**Brief:** Report all lines of the records that contain "glutamate".

Extracted data entries:
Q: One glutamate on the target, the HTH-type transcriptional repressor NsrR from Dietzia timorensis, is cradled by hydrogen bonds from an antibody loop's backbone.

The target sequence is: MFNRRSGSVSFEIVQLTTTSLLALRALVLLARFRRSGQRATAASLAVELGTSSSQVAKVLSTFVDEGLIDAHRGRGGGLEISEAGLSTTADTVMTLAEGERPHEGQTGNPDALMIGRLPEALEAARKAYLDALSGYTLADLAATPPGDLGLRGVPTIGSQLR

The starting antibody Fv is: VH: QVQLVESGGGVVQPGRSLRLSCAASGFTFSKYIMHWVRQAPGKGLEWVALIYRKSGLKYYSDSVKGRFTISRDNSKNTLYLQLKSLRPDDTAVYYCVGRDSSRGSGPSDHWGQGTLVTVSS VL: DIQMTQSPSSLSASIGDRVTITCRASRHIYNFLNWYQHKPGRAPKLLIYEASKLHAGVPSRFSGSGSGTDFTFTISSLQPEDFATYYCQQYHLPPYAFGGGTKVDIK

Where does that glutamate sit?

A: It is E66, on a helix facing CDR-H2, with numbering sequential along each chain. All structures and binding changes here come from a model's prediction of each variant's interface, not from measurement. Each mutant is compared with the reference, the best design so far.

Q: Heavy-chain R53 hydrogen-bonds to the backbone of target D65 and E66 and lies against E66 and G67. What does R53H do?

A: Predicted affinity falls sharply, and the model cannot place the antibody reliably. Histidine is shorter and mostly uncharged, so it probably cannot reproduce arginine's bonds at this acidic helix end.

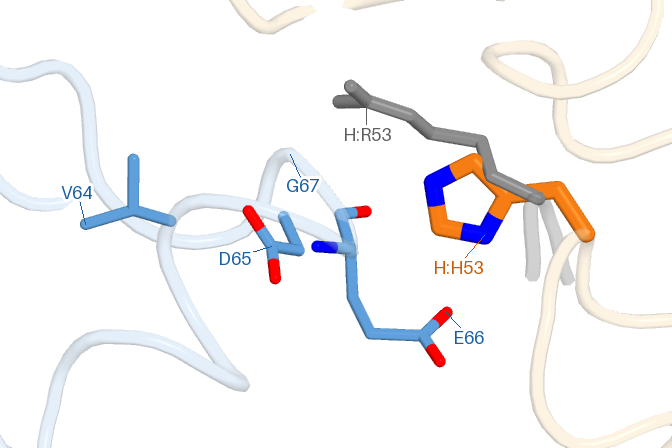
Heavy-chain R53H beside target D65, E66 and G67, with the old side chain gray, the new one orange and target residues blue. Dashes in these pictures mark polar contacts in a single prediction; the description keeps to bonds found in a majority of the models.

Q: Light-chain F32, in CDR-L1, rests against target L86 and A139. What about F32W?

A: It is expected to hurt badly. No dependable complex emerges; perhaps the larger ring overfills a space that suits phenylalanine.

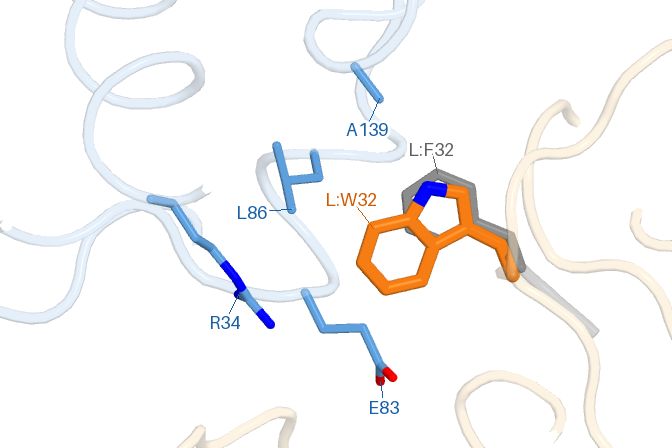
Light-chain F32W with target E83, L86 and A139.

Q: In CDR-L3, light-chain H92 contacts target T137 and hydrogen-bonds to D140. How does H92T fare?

**Response to the exercise:**
Q: One glutamate on the target, the HTH-type transcriptional repressor NsrR from Dietzia timorensis, is cradled by hydrogen bonds from an antibody loop's backbone.
Where does that glutamate sit?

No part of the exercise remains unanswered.